Brain Criticality and Complexity: An Analysis in the Meditative State

Meditation practices are widely recognized as promising approaches for enhancing physical and mental well-being, yet the mechanisms underlying their effects remain only partially understood. In this study, we examine how meditation influences brain activity by analyzing electroencephalographic (EEG) signals from three groups of experienced meditators (Himalaya Yoga Tradition, Vipassana, and Isha Shoonya Yoga) and a control group. The EEG dataset, publicly available, was collected at the Meditation Research Institute (MRI) in Rishikesh, India [1]. Participants completed two 20-minute sessions: one of meditation and one of mind wandering. During the first 10 minutes of the meditation session, they were instructed to focus exclusively on their breath. From the preprocessed EEG recordings, we computed several measures related to neural complexity and criticality, including Higuchi Fractal Dimension, Lempel–Ziv complexity, Long-Range Temporal Correlations, Power Spectral Density, the slope of the aperiodic component of the power spectrum, and Sample Entropy.

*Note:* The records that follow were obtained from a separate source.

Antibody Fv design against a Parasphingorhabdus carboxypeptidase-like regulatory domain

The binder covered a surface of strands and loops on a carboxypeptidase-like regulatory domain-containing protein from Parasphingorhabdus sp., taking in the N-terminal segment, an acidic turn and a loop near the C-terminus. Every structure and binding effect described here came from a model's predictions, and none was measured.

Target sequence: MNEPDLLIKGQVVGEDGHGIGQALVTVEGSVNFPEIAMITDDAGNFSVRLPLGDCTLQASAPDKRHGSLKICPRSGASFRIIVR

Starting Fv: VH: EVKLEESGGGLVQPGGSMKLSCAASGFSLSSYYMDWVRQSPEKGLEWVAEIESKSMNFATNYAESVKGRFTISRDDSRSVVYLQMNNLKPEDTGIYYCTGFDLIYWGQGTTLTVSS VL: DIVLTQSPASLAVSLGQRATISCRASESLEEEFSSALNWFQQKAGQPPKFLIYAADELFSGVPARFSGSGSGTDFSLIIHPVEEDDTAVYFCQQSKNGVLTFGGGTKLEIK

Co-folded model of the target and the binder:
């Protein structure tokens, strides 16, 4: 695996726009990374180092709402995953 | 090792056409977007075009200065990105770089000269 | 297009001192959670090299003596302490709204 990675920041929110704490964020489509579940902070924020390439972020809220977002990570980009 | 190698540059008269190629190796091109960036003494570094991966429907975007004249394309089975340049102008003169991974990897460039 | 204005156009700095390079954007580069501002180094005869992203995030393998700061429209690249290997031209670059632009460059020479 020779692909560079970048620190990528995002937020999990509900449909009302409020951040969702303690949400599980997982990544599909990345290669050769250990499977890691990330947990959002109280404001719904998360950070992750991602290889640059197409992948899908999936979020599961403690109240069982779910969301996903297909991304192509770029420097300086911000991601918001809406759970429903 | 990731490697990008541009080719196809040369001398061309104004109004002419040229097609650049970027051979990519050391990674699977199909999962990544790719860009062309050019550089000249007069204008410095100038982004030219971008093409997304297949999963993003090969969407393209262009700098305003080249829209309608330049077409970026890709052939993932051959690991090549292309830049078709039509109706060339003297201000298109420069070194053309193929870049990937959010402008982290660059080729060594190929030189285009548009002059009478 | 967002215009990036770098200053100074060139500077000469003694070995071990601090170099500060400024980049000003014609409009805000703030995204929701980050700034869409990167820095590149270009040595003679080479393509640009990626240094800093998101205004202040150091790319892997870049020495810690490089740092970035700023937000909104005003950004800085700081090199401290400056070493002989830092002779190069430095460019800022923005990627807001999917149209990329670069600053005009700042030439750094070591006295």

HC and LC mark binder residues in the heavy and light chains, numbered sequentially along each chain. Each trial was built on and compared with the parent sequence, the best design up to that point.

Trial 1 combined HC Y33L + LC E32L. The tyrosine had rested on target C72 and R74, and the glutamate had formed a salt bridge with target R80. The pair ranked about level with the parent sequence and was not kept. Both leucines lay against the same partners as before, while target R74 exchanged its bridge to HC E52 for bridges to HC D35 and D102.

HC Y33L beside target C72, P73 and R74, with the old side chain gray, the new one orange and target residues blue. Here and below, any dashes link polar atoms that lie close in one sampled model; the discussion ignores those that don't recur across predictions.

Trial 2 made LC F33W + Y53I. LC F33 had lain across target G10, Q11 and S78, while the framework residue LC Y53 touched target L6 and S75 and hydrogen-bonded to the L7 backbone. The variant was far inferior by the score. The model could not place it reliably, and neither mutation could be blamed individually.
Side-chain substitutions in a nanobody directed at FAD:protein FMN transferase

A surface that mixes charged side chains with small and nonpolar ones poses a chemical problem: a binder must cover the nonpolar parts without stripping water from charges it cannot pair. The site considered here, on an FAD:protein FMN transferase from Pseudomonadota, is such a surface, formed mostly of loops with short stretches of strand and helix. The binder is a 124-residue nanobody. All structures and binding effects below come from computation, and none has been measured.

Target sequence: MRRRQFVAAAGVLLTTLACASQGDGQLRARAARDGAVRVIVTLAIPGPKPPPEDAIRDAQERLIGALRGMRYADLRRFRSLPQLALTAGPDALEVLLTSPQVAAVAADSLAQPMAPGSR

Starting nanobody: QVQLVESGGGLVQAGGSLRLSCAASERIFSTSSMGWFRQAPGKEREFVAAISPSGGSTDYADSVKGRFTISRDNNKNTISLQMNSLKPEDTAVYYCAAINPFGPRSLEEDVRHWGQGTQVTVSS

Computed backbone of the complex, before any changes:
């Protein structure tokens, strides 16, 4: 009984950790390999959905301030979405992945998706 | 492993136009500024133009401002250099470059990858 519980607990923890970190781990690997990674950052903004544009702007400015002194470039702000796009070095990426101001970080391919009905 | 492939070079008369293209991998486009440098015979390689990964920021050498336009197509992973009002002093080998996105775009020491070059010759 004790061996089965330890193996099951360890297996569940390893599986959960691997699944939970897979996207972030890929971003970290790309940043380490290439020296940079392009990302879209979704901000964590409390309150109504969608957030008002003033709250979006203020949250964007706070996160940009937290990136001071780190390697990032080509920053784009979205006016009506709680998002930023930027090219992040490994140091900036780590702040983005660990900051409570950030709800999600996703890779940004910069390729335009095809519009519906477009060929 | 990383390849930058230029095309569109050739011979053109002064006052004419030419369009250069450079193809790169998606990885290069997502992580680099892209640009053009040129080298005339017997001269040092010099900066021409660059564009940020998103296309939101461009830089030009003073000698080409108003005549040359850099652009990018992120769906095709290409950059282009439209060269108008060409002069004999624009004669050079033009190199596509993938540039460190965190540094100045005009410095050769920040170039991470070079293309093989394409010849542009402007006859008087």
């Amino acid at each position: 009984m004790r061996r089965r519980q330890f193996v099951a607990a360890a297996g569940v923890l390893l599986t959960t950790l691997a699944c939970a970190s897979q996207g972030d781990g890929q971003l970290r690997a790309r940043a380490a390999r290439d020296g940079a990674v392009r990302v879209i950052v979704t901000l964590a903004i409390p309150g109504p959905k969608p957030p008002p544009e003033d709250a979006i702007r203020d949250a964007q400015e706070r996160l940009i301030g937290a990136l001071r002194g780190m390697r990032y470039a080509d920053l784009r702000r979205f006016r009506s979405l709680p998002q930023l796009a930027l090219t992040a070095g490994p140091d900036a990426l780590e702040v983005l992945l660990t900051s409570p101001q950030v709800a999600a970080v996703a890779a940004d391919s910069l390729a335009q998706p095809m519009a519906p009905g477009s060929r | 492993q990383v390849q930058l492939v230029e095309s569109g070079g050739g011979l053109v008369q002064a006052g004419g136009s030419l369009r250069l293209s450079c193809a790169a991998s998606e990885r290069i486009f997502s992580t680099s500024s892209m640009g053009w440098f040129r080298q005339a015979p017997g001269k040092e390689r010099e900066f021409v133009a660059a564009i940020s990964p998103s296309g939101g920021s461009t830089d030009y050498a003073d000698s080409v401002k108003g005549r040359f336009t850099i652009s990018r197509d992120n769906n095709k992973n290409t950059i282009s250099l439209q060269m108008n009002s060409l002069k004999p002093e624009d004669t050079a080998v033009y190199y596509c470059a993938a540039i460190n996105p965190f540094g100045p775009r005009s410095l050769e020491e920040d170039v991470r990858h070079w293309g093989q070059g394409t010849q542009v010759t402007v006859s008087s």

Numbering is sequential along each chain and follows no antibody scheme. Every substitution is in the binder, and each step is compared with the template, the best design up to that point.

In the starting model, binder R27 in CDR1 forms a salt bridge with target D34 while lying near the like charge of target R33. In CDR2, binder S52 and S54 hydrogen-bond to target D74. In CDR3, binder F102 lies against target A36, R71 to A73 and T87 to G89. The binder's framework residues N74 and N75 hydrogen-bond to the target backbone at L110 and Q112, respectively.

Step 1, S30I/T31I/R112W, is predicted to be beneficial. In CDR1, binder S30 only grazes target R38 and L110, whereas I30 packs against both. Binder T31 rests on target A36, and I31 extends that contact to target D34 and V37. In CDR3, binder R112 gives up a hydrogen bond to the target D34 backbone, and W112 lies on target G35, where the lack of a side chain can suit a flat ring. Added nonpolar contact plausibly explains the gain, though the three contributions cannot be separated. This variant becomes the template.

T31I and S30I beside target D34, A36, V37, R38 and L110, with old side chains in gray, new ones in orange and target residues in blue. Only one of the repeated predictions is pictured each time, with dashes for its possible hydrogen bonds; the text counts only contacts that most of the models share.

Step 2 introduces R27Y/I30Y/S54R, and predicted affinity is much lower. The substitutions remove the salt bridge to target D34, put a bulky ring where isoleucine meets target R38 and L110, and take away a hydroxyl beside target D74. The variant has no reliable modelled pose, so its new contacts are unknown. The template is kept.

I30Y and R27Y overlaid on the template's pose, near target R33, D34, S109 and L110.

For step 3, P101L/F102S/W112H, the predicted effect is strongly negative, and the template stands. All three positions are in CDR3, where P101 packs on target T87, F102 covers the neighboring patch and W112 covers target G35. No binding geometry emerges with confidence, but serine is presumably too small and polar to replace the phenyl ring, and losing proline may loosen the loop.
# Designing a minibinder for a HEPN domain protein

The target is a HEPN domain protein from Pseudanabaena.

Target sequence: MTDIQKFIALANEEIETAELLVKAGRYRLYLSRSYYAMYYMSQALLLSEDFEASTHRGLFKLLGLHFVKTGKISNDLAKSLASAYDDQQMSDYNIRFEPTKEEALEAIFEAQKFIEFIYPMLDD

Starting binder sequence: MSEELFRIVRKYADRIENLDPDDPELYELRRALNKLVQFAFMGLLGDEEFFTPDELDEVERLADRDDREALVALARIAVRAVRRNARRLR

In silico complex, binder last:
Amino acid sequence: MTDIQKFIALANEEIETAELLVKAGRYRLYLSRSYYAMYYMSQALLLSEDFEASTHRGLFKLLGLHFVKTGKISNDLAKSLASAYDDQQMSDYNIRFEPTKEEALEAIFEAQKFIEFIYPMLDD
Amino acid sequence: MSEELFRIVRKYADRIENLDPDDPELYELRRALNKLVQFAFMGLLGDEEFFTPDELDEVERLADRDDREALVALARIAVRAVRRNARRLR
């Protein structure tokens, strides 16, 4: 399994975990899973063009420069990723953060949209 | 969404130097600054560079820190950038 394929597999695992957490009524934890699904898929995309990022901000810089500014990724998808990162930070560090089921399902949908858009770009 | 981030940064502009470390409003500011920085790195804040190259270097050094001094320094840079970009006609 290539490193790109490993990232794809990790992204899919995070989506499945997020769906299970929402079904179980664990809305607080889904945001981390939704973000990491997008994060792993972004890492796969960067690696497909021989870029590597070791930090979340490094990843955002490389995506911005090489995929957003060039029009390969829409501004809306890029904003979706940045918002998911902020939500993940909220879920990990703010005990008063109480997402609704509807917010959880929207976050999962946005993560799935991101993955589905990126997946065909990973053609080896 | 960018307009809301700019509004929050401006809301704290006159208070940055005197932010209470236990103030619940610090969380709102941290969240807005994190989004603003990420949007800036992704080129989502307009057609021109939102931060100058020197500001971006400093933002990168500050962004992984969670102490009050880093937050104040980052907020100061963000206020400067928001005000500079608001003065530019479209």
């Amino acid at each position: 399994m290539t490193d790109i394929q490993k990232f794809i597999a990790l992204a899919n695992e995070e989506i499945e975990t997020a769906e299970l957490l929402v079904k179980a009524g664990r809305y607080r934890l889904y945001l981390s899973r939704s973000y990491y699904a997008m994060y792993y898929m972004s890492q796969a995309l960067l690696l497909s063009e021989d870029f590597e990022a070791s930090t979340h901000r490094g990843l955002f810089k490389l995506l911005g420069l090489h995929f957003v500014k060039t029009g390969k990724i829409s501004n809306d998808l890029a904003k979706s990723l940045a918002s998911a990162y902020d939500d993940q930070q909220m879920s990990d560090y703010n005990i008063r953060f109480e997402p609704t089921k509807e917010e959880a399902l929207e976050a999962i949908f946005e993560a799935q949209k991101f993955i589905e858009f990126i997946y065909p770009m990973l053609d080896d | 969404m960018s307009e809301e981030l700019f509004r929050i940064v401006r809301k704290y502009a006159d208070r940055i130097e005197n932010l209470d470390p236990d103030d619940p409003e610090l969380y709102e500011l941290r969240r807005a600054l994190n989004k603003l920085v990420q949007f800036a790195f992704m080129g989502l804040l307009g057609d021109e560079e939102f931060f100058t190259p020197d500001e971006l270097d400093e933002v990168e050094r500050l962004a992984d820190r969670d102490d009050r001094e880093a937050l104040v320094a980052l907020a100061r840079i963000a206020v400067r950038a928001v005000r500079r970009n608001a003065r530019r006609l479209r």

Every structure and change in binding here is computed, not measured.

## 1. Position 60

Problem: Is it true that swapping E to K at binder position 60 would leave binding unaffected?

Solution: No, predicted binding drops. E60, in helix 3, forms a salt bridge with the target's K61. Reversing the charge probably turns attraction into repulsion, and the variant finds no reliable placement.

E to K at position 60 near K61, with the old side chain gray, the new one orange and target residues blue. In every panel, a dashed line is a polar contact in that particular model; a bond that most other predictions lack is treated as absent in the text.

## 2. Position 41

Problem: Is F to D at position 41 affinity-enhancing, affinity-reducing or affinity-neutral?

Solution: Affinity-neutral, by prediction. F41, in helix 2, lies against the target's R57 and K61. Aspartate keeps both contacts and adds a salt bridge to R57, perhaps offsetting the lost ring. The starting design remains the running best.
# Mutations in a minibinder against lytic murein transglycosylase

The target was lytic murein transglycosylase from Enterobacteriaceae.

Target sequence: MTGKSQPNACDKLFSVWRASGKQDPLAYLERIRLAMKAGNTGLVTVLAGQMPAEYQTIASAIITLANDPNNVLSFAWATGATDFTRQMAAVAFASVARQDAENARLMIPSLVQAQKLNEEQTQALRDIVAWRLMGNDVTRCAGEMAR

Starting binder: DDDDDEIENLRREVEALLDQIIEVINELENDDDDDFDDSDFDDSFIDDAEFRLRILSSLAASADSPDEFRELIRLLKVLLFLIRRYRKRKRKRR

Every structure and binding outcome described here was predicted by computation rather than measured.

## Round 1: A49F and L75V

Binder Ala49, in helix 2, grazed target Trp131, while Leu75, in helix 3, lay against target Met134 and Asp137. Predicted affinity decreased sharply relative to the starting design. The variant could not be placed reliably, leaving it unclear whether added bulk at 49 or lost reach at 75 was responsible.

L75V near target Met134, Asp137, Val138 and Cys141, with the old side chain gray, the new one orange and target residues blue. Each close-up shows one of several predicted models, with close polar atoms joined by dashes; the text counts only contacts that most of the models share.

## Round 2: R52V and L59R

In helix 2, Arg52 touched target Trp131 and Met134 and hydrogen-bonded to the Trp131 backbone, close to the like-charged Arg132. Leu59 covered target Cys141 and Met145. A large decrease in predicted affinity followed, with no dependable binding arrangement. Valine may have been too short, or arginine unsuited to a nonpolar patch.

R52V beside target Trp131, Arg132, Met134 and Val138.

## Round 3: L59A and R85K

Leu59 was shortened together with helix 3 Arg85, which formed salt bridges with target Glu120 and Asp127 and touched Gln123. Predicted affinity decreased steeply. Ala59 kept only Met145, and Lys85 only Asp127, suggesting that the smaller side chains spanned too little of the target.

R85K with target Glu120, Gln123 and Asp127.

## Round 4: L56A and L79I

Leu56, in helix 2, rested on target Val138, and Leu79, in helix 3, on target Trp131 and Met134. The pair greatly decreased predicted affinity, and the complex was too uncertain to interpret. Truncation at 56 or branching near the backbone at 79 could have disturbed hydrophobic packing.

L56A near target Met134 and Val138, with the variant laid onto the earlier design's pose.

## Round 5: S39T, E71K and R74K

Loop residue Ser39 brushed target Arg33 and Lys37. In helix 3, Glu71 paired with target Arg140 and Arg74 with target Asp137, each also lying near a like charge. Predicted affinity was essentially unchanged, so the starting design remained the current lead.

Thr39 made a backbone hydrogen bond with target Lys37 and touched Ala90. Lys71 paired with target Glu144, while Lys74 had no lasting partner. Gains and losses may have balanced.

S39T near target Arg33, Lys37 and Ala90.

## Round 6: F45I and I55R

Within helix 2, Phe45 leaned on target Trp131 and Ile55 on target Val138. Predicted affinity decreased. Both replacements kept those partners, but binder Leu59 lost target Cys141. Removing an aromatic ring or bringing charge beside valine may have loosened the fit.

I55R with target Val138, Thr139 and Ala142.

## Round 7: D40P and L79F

By comparing three conditions (breath focus, meditation, and mind wandering) within each group, we observed that changes in brain criticality and complexity characteristic of the meditative state emerge already during the breath-focused phase. These findings shed light on early neural mechanisms associated with meditation. Finally, we applied a Random Forest classifier to assess which of these features best discriminate the meditative state from the other conditions.